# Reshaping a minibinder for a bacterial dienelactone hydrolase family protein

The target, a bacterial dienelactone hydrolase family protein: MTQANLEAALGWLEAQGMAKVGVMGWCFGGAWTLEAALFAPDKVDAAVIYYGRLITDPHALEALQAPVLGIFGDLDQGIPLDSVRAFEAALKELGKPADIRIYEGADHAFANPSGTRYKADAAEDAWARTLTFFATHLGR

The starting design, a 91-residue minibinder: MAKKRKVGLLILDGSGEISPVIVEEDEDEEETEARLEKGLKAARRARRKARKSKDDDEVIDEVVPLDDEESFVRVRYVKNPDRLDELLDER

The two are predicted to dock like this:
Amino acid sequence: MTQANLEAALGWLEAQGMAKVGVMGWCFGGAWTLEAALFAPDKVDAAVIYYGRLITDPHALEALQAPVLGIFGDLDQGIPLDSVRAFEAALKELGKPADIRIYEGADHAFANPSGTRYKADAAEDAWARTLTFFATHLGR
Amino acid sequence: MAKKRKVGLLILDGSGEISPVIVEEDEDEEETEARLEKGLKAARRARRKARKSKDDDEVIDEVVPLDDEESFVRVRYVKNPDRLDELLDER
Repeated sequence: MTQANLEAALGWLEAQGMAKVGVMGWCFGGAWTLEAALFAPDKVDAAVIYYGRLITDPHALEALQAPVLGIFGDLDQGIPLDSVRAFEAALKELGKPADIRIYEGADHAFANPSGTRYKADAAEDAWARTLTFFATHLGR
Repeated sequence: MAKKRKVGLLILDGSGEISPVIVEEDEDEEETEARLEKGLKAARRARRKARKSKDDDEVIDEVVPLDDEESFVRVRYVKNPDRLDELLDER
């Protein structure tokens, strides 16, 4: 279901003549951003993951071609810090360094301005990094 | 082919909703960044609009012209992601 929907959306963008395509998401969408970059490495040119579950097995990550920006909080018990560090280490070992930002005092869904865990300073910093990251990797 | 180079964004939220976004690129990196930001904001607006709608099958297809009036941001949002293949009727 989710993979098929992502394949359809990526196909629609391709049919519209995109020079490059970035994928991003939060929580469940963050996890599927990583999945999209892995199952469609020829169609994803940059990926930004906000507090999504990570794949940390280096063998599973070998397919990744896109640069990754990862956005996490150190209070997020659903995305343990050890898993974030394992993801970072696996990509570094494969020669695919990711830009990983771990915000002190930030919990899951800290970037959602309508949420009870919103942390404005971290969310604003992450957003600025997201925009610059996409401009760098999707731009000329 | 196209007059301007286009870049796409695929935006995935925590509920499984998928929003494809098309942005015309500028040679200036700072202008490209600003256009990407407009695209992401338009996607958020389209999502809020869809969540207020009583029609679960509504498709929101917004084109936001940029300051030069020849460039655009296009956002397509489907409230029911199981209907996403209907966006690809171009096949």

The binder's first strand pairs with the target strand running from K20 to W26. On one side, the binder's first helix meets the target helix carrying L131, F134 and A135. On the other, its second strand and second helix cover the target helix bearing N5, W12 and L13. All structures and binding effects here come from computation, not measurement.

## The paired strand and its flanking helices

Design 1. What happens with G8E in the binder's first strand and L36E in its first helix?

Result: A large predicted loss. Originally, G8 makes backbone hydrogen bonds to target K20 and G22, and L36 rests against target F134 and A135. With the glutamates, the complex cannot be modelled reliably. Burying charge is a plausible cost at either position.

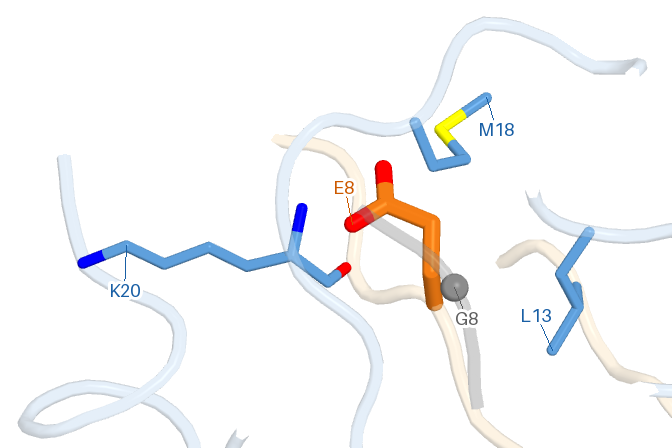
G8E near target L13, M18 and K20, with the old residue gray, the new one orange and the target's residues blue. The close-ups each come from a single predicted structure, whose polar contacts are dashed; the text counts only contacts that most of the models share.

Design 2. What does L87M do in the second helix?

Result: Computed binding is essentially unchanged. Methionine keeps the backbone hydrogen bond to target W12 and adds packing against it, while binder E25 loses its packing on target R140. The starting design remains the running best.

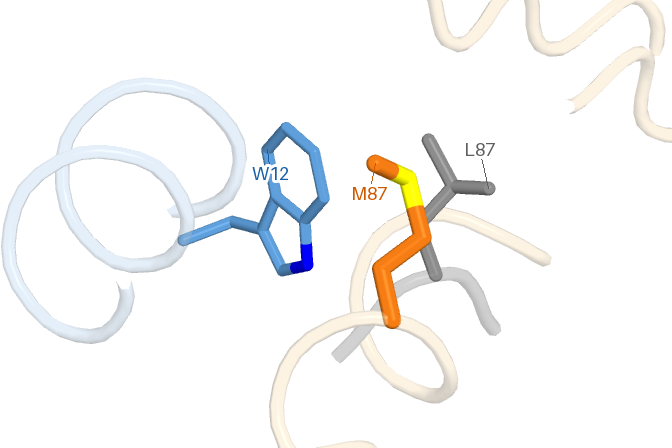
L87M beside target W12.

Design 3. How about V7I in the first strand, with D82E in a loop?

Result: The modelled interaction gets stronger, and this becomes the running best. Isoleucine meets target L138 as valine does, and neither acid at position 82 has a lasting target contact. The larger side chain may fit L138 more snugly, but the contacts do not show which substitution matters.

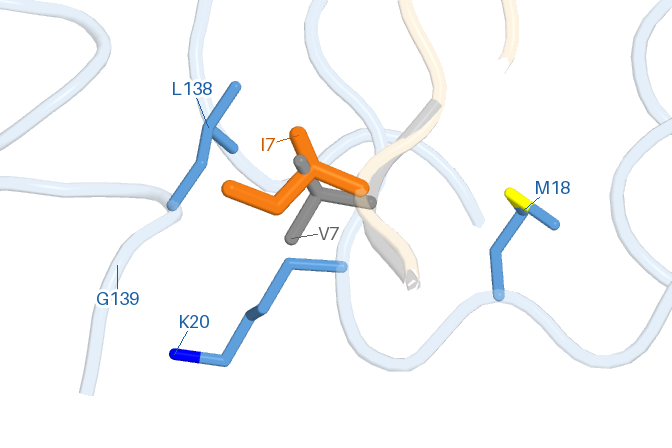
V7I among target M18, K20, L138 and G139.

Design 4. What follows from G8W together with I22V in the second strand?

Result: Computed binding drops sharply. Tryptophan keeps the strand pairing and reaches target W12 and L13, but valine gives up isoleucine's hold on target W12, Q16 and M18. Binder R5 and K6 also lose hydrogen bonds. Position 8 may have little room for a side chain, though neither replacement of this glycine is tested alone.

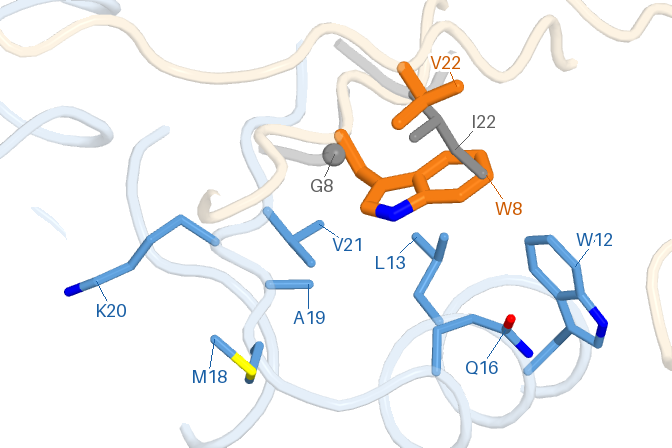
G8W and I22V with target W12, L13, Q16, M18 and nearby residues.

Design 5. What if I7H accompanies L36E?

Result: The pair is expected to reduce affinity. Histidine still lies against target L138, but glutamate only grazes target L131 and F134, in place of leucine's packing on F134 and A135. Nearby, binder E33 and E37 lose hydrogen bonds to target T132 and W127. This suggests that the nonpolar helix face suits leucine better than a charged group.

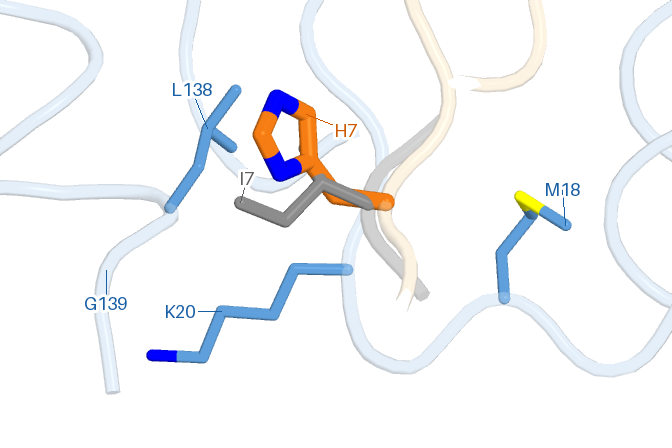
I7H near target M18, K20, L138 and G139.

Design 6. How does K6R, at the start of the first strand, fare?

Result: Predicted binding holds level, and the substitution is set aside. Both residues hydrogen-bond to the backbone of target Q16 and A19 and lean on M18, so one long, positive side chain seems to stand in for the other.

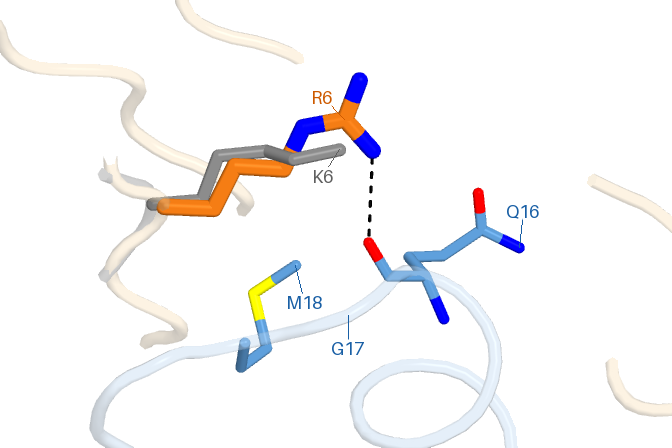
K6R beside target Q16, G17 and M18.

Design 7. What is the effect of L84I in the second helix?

:: Exercise objective ::
Across the data, pull every line containing the string "sequence".

:: Problem solution ::
Amino acid sequence: MTQANLEAALGWLEAQGMAKVGVMGWCFGGAWTLEAALFAPDKVDAAVIYYGRLITDPHALEALQAPVLGIFGDLDQGIPLDSVRAFEAALKELGKPADIRIYEGADHAFANPSGTRYKADAAEDAWARTLTFFATHLGR
Amino acid sequence: MAKKRKVGLLILDGSGEISPVIVEEDEDEEETEARLEKGLKAARRARRKARKSKDDDEVIDEVVPLDDEESFVRVRYVKNPDRLDELLDER
Repeated sequence: MTQANLEAALGWLEAQGMAKVGVMGWCFGGAWTLEAALFAPDKVDAAVIYYGRLITDPHALEALQAPVLGIFGDLDQGIPLDSVRAFEAALKELGKPADIRIYEGADHAFANPSGTRYKADAAEDAWARTLTFFATHLGR
Repeated sequence: MAKKRKVGLLILDGSGEISPVIVEEDEDEEETEARLEKGLKAARRARRKARKSKDDDEVIDEVVPLDDEESFVRVRYVKNPDRLDELLDER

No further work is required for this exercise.